Enquanto pessoa envolvida diariamente no combate às doenças raras (cerca de 8000) e a todas as suas consequências, independentemente do seu número e do número de pessoas que sofrem com elas se estimar em mais de 300 milhões em todo o mundo, mais de 30 milhões na União Europeia e cerca de 800.000 em Portugal, não posso ficar inferente à falta de ambição que continua a atingir o setor social que atua nesta área, ainda que ele seja considerado como muito importante para a economia, e à incapacidade que o Estado tem revelado para aplicar as medidas de inovação que, ele próprio, afirma como decisivas para o setor da saúde que tanto afeta o sistema de proteção que está em vigor no nosso país.
Inovar significa fazer mudanças e quebrar tradições com as quais o mundo já não é compatível. Para apostarmos na transição digital e na reforma do Estado que nos é prometida pela simplificação de processos e pela sua desburocratização, não podemos ficar à espera que o sistema colapse, continuando a alimentar o problema como se fosse uma guerra entre o que é serviço público ou o que é serviço privado. Quantificando cada um deles, é urgente estabelecer acordos e construir pontes que sejam capazes de resolver o problema. Afinal, ambos devem servir as pessoas.
Todos sabemos que a preparação de alterações legislativas e regulamentares que permitam modificar algumas posições, acomodadas desde há alguns anos, sem qualquer expectativa de mudança que prometa melhores dias para o nosso Serviço Nacional de Saúde, talvez a maior conquista dos últimos 50 anos e o maior bem a conservar e a melhorar, para todos, demora tempo demais. Também sabemos que as pessoas consideradas saudáveis sentem menos a necessidade de tomar medidas. O que, em muitos casos, não conseguimos, sequer, imaginar, é que existem pessoas que esperam muitos anos, quando conseguem, por decisões urgentes que permitiriam aumentar-lhes a qualidade de vida, prevenir o agravamento dos sintomas, serem cuidadas com dignidade e, mesmo assim, diminuindo custos e otimizando respostas das quais as novas gerações seriam as grandes beneficiárias.

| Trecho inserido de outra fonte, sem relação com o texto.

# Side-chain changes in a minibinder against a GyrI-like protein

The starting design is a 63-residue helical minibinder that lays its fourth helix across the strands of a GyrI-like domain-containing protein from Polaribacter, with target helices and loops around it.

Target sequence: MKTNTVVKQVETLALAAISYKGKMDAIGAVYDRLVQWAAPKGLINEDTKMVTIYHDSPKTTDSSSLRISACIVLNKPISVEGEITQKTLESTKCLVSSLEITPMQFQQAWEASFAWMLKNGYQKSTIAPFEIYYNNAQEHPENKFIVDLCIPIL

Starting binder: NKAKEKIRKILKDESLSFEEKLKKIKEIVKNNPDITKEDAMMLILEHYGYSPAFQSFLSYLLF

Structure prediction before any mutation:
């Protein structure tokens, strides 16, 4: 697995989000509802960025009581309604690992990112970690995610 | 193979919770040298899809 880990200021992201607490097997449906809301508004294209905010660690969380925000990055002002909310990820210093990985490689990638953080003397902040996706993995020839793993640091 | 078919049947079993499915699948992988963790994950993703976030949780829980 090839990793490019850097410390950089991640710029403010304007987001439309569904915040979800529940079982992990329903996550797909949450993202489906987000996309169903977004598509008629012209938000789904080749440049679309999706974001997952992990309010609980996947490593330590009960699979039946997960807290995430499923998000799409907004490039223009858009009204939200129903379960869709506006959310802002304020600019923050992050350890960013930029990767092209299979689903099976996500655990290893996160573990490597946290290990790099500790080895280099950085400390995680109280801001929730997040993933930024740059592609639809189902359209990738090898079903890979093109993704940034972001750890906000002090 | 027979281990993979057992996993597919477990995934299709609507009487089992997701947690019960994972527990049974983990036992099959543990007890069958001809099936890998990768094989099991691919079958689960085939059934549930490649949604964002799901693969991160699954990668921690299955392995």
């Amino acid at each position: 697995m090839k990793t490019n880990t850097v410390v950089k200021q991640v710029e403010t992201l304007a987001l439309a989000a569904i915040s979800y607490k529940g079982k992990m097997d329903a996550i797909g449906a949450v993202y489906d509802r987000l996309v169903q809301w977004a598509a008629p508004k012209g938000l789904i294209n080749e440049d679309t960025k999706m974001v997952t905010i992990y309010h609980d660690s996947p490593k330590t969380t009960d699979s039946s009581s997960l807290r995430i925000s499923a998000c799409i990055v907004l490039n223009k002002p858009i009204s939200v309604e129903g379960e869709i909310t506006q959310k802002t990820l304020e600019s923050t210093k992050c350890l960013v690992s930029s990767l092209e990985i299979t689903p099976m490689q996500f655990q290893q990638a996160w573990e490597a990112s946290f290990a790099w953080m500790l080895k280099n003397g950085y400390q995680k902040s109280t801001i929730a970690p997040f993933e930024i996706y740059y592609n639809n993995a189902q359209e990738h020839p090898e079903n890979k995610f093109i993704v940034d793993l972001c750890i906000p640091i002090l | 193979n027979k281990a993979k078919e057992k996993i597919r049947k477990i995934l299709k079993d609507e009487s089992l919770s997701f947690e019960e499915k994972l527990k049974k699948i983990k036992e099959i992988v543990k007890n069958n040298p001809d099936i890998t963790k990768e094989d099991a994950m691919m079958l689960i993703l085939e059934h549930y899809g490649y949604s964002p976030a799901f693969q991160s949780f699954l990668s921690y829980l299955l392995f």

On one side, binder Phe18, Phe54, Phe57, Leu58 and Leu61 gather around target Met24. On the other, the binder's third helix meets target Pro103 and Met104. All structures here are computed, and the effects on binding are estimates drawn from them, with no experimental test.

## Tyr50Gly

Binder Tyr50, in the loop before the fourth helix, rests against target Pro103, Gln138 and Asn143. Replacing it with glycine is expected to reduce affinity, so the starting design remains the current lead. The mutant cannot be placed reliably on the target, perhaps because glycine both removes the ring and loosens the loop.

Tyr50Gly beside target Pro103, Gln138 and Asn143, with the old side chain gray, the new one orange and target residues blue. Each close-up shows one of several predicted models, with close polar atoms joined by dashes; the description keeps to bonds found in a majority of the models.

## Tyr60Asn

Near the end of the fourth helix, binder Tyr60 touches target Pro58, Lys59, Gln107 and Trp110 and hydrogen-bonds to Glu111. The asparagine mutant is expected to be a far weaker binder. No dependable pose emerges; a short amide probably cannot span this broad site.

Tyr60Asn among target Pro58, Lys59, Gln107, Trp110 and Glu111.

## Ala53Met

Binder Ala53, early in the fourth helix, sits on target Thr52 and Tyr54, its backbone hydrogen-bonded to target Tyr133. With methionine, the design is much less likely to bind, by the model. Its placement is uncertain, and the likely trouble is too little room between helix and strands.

As associações de doentes que, ao longo dos anos e depois de muitas reuniões, pedidos de propostas de documentos, criação de grupos de trabalho de pessoas que se envolvem na causa de forma completamente empenhada e gratuita, dando-lhe tudo o que têm, também foram completamente ignoradas no documento que vai orientar a ação do Governo. Terá sido pelas mesmas razões de sempre?
Talvez por isso, não tenham sido feitas promessas.
Talvez por isso, tenha havido pessoas esquecidas.